To understand how aspirin might protect against cancer, we need to know something about its pharmacology.

Pharmacology of aspirin

Chemically, aspirin is acetylsalicylic acid, hence it’s often referred to as ASA. When aspirin is ingested, enzymes rapidly remove the acetyl group, leaving salicylate and acetate.

The acetyl group then attaches to COX-1, the dominant COX enzyme in blood platelets, disabling them. Platelets are responsible for forming clots after a bleeding episode.

One low-dose aspirin tablet irreversibly disables platelets, because the platelets are unable to synthesize new enzymes. The inhibition of platelet function is antagonized by newly formed platelets, which enter the circulation at the rate of 10 to 15% daily. (Hence platelets turn over every 7 to 10 days.) A loading dose of one regular dose (325 mg) aspirin disables platelets faster, which is why a regular size aspirin is used when a patient is having a heart attack. The arrival of new platelets daily means that, in order to maintain an optimal anticlotting effect, aspirin must be taken daily.
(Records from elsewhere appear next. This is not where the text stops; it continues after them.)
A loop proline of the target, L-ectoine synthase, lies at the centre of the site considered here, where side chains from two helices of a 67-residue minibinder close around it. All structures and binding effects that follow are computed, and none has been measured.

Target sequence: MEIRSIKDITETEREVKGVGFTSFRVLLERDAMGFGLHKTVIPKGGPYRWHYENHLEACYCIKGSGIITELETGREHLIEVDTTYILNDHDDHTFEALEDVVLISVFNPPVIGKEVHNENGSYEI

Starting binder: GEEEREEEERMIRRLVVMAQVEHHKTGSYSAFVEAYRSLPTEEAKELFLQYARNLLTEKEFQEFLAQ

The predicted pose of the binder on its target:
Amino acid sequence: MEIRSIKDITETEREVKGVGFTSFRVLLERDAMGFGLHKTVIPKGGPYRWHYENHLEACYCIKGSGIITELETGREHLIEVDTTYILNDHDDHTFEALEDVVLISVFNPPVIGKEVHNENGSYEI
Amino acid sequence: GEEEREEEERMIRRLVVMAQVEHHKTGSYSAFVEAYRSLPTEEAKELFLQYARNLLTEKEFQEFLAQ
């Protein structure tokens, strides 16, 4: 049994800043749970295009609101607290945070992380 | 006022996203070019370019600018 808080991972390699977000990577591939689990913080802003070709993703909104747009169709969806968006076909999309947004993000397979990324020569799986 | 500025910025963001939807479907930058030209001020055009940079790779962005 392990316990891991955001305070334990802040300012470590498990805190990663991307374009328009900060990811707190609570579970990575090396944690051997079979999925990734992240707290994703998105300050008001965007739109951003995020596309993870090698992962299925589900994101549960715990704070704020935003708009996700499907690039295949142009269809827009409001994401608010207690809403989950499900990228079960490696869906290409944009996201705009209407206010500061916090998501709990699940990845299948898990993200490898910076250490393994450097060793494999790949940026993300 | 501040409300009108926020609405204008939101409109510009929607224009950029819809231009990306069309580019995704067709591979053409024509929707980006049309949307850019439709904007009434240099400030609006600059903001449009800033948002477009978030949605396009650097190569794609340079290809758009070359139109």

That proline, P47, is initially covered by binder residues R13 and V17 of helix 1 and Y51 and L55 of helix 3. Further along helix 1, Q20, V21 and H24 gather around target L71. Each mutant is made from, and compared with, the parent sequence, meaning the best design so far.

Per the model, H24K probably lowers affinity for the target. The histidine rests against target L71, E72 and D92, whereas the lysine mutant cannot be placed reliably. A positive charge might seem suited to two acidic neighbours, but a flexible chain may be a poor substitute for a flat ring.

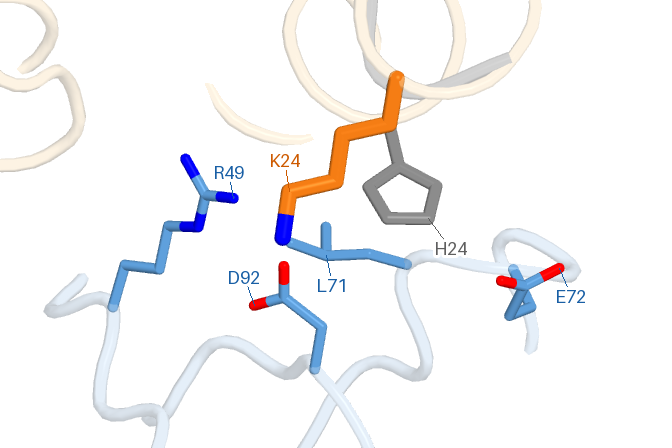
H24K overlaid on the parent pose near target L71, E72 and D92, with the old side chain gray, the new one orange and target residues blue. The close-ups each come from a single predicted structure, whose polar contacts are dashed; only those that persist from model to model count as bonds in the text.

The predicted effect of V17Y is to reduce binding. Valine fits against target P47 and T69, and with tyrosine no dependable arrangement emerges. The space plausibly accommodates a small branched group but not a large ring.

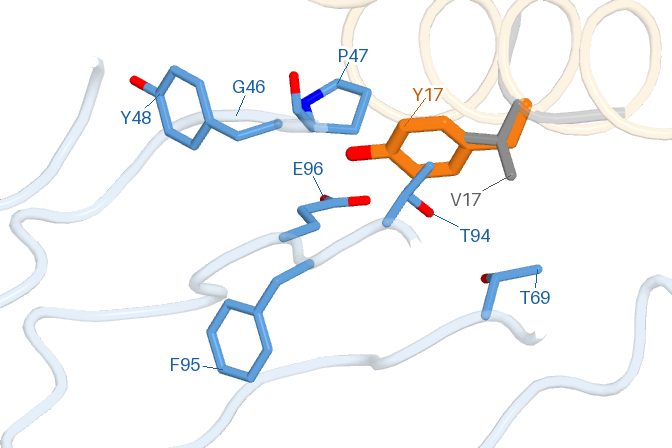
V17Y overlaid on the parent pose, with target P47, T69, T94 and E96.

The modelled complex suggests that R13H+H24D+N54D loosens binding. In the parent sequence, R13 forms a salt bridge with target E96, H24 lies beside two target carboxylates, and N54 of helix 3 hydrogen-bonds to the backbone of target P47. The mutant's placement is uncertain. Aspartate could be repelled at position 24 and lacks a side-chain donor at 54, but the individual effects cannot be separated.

So, after the acetyl group is jettisoned, salicylate remains, and this molecule is also active. The active ingredient of willow bark, from which aspirin was originally derived, is salicin, and when ingested, salicin becomes salicylate, the active drug. Taking salicin or salicylate does not cause an anti-clotting effect; salicylate is responsible for the effect of diminishing pain and inflammation.

Back to cancer. It turns out that salicylate activates AMPK, the master metabolic switch that increases mitochondrial biogenesis and fat-burning. This makes salicylate similar to exercise and calorie restriction as well as resveratrol and berberine. Both cancer and atherosclerosis may be inhibited by activating AMPK. Oddly, the protective effect of aspirin against coronary artery disease may be due partly to this mechanism of salicylate, and not entirely because of the anticlotting effect of the acetylation of COX-1 in platelets.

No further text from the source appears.